Grabado de Gustavo Doré
Por Juan Montes (*)
Cuando el hidalgo que se hace llamar Don Quijote de la Mancha sale de su aldea en busca de aventuras y fama y gloria transformado en caballero andante, ¿está clínicamente loco o se trata de un alma libre, un rebelde radical que busca abandonar su aburrida y gris existencia para vivir otra vida, una vida ficticia mejor, más exaltante, completa y feliz que la vida real?
Una lectura detenida del Quijote sugiere que lo segundo tiene más visos de verdad que lo primero.
Cervantes califica de loco a don Quijote una y otra vez, y declara varias veces su voluntad de enterrar de una vez por todas el crédito y la fama de los libros de caballerías con las disparatadas historias de su caballero. Pero una lectura entre líneas deja dudas sobre las verdaderas intenciones de Cervantes, ese gran comediante y bufón que se burlaba de todo y de todos, empezando por él mismo. Las declaradas intenciones deben verse más bien como una obligada condena de las conductas extrañas y antisociales de don Quijote, de las “mentiras” de las ficciones, en el contexto de la ensimismada España católica e intolerante de principios del siglo XVII que apenas unas décadas antes había abrazado con fruición el espíritu contrarreformista.
Como su libro muestra en multitud de episodios y anécdotas, Cervantes era un apasionado creyente y admirador del poder seductor de la ficción, de su capacidad única para entretener y elevar el alma por encima de las pequeñeces cotidianas.

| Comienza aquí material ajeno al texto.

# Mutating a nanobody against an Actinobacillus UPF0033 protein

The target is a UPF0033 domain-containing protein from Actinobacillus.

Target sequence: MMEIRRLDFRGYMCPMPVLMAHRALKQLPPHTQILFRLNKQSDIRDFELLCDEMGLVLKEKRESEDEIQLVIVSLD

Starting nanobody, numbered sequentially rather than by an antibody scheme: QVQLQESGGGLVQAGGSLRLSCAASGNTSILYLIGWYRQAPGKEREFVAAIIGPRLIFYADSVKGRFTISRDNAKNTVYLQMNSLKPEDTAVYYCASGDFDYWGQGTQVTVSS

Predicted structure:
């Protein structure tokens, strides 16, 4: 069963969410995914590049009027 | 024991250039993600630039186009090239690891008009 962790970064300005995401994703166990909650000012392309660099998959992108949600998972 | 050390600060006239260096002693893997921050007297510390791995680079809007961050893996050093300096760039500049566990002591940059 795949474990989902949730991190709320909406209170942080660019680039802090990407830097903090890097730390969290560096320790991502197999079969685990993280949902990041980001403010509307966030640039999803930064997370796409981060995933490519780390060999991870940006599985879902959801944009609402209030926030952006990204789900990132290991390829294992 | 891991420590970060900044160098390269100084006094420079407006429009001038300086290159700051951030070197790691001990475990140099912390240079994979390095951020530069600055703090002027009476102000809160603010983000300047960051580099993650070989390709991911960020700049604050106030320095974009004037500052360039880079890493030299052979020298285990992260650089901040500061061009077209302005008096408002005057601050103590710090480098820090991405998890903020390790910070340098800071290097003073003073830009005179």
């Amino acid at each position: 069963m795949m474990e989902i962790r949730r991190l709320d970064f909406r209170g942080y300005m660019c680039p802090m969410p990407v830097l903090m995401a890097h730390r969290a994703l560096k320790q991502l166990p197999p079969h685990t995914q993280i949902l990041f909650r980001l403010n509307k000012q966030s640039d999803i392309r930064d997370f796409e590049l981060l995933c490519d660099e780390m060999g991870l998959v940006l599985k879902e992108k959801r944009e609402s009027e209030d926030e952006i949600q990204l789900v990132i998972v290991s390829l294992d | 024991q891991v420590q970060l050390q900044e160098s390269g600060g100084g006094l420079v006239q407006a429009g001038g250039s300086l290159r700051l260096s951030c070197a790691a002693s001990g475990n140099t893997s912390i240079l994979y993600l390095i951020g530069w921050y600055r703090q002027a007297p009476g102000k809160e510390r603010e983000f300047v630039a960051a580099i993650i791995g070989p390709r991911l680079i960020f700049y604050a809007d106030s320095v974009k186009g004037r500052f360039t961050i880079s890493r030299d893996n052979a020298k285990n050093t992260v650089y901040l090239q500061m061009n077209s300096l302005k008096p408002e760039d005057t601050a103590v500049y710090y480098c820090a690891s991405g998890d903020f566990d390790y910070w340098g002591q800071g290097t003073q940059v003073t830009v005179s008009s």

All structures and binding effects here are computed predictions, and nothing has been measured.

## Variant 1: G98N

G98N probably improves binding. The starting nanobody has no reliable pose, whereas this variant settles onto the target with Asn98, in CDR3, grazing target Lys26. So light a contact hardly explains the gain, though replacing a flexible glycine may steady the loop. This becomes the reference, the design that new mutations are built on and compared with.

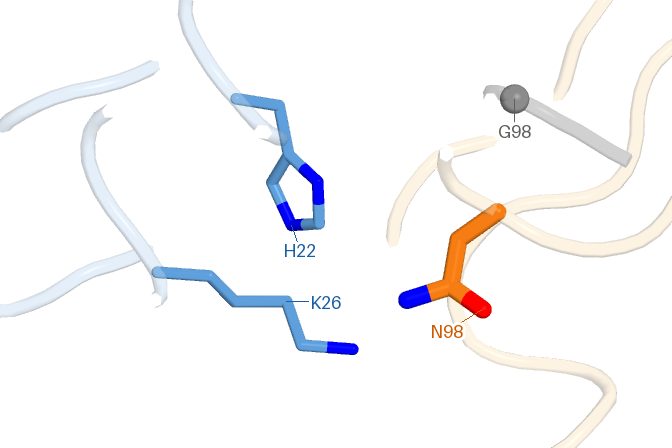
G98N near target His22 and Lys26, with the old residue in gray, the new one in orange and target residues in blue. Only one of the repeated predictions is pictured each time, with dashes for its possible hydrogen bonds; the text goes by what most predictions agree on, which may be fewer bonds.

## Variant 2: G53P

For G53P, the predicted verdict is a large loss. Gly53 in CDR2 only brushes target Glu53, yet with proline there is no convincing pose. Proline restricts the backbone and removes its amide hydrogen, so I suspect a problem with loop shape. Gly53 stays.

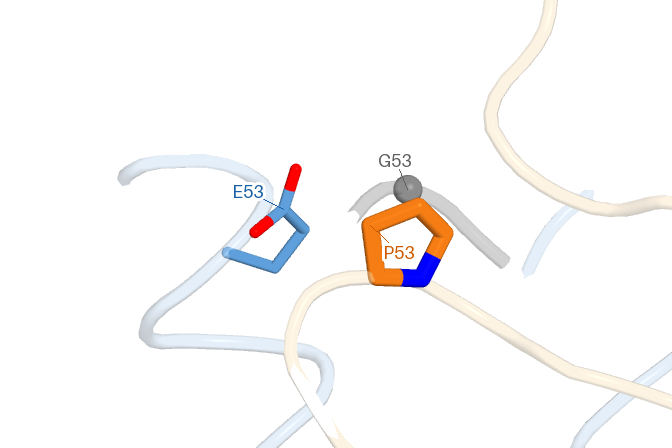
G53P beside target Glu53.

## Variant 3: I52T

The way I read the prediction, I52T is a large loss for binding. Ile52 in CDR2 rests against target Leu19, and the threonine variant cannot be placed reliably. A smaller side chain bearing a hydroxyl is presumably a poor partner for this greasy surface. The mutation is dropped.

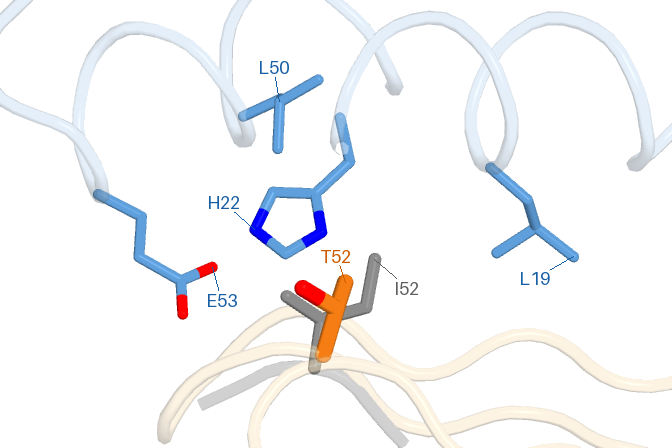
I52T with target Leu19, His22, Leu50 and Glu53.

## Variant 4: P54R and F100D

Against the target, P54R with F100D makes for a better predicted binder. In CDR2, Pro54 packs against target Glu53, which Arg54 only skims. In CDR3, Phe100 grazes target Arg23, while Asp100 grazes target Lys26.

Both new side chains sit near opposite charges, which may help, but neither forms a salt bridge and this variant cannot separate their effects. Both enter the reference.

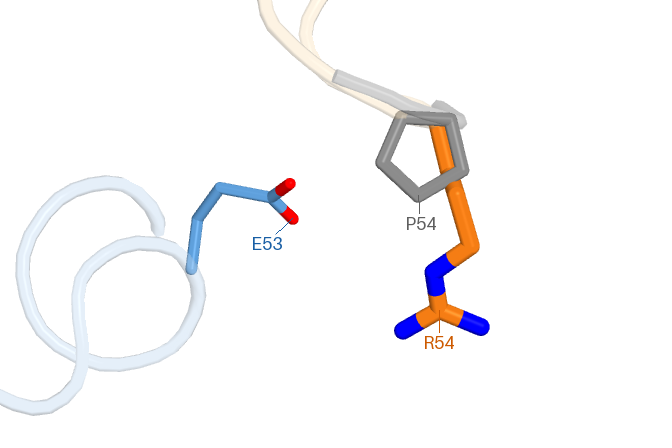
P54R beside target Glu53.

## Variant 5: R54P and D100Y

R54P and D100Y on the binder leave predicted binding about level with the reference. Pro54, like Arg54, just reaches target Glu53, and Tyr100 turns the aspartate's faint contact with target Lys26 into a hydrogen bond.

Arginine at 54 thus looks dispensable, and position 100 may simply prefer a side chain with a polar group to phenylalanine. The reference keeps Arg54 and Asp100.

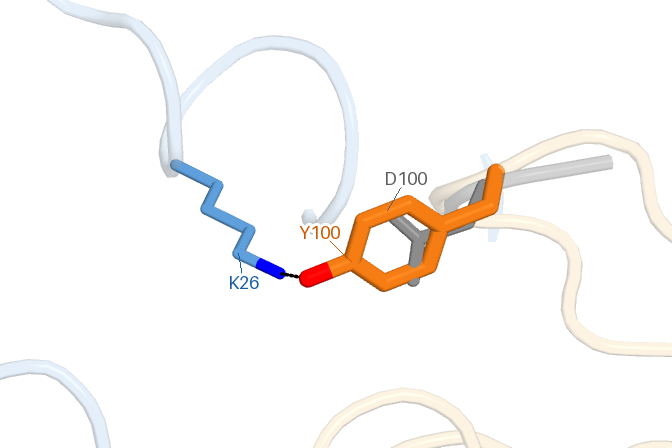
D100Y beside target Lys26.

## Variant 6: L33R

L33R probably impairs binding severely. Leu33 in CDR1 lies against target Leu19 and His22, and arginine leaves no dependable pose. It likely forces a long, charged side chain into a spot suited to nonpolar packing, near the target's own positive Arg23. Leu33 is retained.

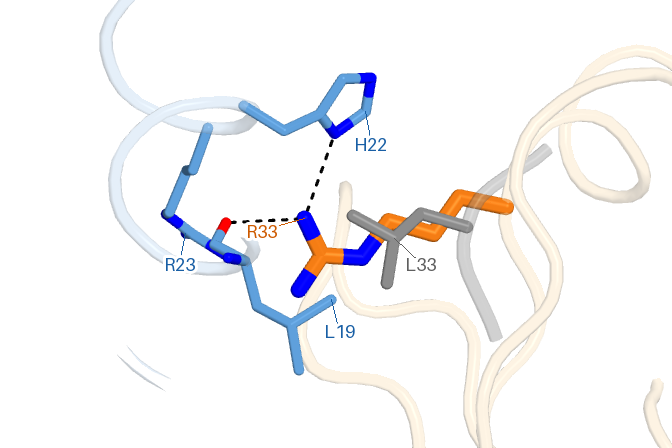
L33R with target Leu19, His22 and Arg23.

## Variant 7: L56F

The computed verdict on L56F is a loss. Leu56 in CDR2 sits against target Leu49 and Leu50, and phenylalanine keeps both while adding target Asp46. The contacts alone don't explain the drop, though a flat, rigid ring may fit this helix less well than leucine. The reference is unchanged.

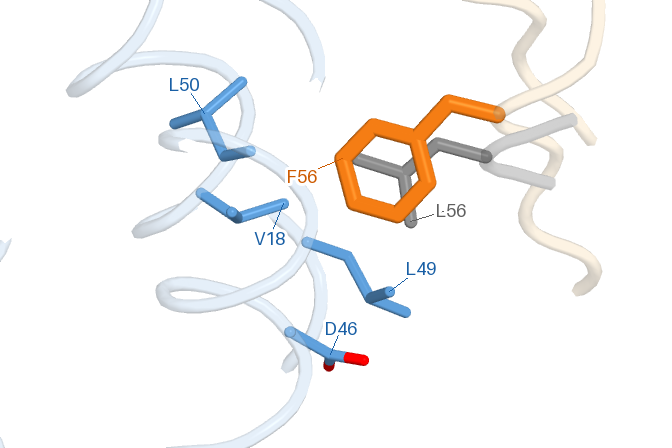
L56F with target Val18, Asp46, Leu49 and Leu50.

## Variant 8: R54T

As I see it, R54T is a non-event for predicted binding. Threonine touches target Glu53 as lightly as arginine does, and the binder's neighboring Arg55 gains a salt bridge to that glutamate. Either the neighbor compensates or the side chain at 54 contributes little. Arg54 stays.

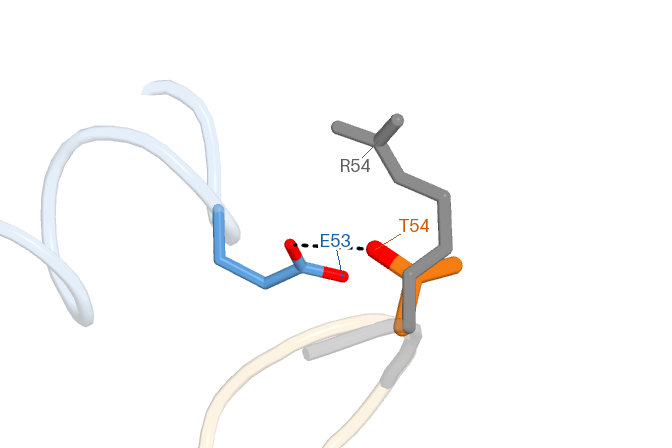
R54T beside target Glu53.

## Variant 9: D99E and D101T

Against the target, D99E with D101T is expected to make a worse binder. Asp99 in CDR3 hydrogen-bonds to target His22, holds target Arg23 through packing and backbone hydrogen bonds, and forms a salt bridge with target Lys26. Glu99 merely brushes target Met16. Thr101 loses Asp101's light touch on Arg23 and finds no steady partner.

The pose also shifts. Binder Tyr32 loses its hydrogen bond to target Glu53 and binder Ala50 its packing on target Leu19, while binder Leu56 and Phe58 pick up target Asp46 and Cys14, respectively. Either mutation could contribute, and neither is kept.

En la España mísera y miserable que tan bien describe con crudo realismo, las ficciones, los libros de caballerías que ya iban cayendo en el olvido por entonces, eran una verdadera salvación terrenal, la puerta de una vida más rica y ambiciosa que la vida misma. Cervantes admiraba profundamente la imaginación y la fantasía de los libros de caballerías, su poder soberano para trascender y desbordar la realidad y sustituirla por otro mundo mejor y más fascinante. El Quijote debe verse en verdad como un elogio de la ficción y no como una condena. De él, un fabulador total, un creyente feroz en que la ficción es tan real o más que la vida real, no cabe aceptar una condena de don Quijote como loco. Es en verdad la broma primera de una continua parodia de la vivencia humana.
Algunos médicos psiquiatras y psicólogos estudiosos del libro de Cervantes han sostenido que don Quijote era un auténtico enfermo mental. Las diferentes teorías, expuestas con profusión desde el siglo XIX, diagnosticaron a don Quijote de esquizofrenia, trastorno delirante, bipolaridad, demencia senil y paranoia megalómana, entre otras. Para uno de los estudiosos, don Quijote está sumido en las propias alucinaciones y delirios recurrentes de un acceso de melancolía –una depresión, diríamos hoy– a una edad provecta. Para otro, eran resultado en parte de la represión sexual del hidalgo manchego.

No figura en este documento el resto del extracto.